23 de febrero de 2010

Una secreta admiración por Donizetti



No había tenido suerte Gaetano Donizetti en su primer encuentro con el público parisino cuando presentó su Marin Faliero en el Théâtre Italien el 12 de marzo de 1835, menos de dos meses después del estreno —el 24 enero de ese mismo año— de I puritani, cuyo enorme éxito determinaría a la postre la tibia acogida del título donizettiano y el regreso del compositor a Nápoles para atender al estreno de la que se convertiría en una de sus obras maestras, Lucia di Lammermoor, previsto para el 29 de septiembre en el Teatro San Carlo. Tres días antes, el 26, había muerto Bellini en la capital francesa, y este hecho, unido al voluntario apartamiento del gigante Rossini de la composición operística (que no de la vida social y musical, no en vano tomó las riendas del Théâtre Italien) después del estreno en 1829 de Guillaume Tell, había dejado el camino libre al bergamasco para convertirse en lo que ya era cuando regresó al final de esa misma década —tras el rechazo de Poliuto por la censura italiana—: el más reputado compositor lírico de su tiempo.

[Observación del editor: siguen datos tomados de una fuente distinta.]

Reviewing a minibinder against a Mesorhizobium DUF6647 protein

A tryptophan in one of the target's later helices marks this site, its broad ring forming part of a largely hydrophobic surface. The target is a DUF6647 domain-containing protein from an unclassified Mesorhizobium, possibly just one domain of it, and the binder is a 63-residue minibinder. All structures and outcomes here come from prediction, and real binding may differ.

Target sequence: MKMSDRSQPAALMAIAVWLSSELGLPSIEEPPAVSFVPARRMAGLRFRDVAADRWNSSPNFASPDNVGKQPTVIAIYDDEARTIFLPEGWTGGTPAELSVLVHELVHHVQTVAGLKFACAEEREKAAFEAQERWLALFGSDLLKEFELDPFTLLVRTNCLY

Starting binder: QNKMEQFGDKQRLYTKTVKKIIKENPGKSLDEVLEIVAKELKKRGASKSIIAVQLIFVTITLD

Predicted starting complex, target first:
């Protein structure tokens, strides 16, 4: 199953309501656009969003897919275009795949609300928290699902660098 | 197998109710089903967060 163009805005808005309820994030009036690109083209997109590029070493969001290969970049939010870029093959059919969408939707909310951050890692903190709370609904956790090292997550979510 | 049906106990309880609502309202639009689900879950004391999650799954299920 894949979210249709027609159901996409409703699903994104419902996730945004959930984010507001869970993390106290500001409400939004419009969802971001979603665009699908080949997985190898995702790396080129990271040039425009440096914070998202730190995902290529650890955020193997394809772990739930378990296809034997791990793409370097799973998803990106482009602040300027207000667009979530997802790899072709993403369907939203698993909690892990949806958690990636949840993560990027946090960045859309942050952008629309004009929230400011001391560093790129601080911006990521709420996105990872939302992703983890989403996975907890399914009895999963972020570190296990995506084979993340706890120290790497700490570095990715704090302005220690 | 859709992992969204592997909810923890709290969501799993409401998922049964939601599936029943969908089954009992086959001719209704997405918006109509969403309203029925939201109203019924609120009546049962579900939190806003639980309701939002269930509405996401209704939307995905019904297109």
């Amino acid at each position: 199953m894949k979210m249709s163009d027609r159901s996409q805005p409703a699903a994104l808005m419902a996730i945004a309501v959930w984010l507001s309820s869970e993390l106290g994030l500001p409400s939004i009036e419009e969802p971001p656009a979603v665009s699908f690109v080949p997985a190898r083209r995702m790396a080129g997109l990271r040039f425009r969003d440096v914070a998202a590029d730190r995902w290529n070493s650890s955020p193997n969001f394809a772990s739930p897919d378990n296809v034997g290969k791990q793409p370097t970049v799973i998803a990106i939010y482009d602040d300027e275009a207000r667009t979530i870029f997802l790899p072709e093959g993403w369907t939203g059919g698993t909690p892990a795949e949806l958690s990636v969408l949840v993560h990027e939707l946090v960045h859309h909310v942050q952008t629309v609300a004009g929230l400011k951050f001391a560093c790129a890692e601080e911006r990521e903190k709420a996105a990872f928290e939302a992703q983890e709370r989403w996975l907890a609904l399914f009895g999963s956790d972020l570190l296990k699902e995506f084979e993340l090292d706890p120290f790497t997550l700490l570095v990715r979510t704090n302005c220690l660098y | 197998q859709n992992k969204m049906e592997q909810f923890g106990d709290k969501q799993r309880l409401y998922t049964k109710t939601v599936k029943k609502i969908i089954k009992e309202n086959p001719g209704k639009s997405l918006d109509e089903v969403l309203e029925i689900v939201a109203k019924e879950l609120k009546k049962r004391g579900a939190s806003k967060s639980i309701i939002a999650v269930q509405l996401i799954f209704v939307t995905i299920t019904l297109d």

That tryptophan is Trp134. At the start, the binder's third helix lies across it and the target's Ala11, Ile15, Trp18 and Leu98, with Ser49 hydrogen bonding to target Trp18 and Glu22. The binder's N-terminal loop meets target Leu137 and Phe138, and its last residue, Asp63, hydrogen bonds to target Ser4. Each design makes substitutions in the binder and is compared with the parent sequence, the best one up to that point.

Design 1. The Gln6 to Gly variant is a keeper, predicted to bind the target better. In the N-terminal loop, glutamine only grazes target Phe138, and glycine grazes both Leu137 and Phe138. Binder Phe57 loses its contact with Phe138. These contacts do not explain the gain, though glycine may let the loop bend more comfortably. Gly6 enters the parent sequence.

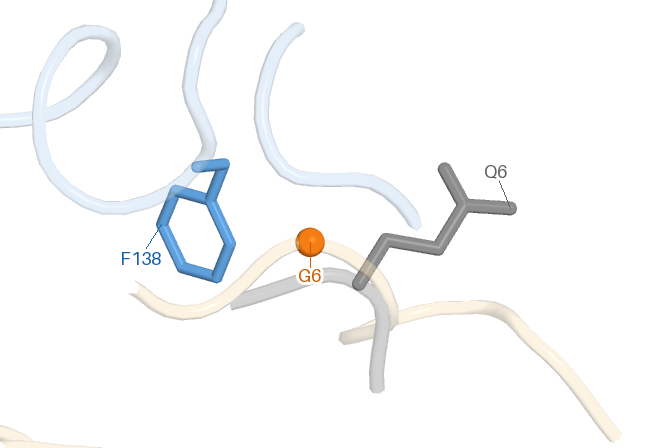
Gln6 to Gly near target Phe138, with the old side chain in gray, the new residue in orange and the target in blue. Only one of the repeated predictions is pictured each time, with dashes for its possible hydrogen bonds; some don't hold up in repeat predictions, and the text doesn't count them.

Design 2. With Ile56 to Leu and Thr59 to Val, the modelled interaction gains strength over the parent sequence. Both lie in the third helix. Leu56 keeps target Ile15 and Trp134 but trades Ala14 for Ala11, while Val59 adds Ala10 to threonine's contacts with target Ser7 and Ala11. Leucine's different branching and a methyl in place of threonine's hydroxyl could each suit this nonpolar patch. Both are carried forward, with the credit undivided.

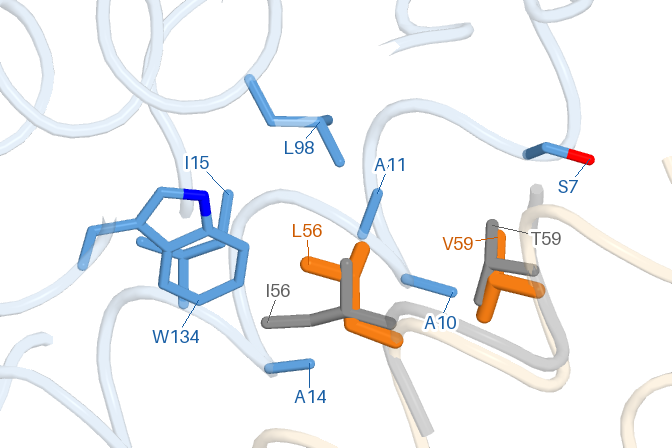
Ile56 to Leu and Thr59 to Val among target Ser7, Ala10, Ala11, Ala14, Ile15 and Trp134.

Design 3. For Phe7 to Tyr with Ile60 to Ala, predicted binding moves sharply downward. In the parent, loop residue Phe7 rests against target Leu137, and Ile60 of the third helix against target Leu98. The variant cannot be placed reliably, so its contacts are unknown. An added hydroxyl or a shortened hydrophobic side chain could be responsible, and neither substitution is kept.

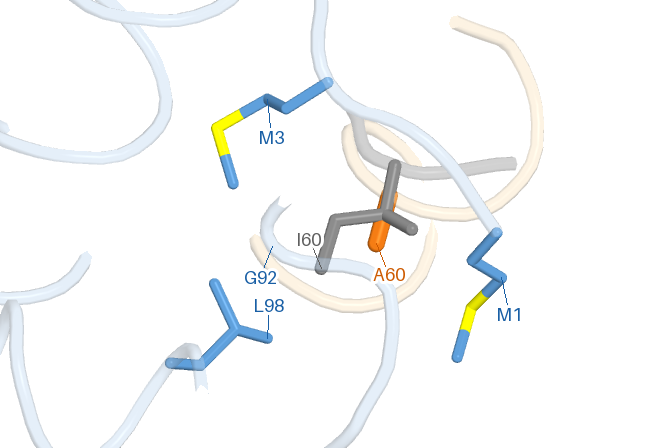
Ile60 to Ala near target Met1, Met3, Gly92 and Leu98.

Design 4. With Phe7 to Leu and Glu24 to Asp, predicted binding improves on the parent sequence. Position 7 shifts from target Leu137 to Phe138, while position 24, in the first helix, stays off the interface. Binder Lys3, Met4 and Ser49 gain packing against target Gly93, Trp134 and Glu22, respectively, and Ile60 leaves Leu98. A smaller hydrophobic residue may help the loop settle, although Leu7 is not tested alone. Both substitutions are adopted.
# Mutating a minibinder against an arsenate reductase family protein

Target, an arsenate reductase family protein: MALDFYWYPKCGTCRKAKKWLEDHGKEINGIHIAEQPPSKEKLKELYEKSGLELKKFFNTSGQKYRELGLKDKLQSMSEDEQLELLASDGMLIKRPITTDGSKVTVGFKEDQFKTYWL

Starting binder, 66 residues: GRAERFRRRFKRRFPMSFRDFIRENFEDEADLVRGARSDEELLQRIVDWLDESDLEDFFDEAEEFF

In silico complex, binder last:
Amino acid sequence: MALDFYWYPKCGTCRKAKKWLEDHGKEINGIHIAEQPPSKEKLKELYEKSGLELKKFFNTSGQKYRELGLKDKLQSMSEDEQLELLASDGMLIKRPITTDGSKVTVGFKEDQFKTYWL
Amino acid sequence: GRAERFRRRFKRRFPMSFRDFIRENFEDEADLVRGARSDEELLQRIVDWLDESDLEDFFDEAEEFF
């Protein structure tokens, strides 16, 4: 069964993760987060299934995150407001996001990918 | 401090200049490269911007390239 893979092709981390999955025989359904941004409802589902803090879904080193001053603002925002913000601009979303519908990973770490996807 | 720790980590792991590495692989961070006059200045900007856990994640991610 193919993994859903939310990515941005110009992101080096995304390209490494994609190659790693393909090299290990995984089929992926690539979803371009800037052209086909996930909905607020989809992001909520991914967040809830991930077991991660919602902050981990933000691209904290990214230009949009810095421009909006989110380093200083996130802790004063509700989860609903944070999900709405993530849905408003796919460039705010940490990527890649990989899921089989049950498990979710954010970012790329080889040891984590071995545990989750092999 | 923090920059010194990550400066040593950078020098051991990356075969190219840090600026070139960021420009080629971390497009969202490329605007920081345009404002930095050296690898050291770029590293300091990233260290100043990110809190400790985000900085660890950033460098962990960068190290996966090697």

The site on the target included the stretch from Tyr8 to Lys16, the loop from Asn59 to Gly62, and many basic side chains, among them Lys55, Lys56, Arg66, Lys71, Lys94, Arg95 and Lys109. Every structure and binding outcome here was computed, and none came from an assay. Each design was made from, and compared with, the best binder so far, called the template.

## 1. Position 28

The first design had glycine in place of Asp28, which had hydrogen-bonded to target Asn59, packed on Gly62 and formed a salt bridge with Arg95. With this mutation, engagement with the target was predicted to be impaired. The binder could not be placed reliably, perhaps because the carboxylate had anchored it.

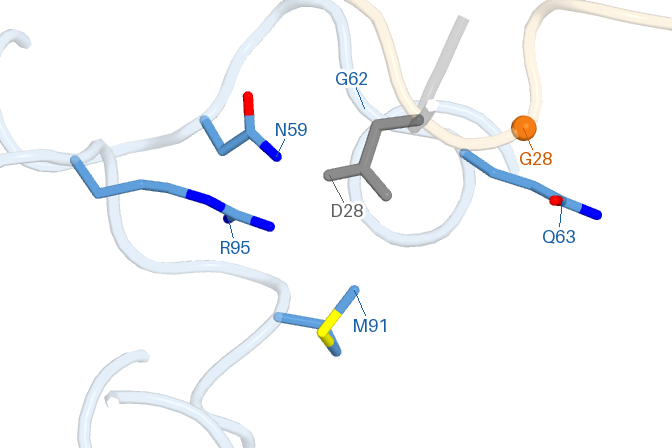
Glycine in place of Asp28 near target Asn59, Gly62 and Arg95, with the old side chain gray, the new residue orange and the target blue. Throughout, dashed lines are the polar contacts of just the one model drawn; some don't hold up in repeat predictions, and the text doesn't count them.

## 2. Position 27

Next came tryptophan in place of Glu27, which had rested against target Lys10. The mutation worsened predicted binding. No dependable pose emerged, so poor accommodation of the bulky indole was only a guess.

La simple enumeración de algunos pormenores que rodean la composición de sus últimas óperas habla bien a las claras tanto de la abundancia y simultaneidad de los encargos como de la rapidez de su forma de trabajar: el primer borrador de Caterina Cornaro está fechado en 1842, pero Donizetti abandona momentáneamente el proyecto para comenzar a trabajar en Maria di Rohan (que sería estrenada en el Kärntnertortheater de Viena en junio de 1843) y Don Pasquale; de nuevo retoma el trabajo en Caterina y una vez más lo interrumpe para concentrarse componer Dom Sébastien, roi du Portugal, interpretada en noviembre de 1843, mientras que la première de Caterina, que tenía que haber sido puesta en escena este mismo año, se pospuso dado que el compositor, por razones de salud y de agenda, no podía supervisar la producción, que finalmente subiría a escena (sin demasiado éxito) en Nápoles el 12 de enero de 1844.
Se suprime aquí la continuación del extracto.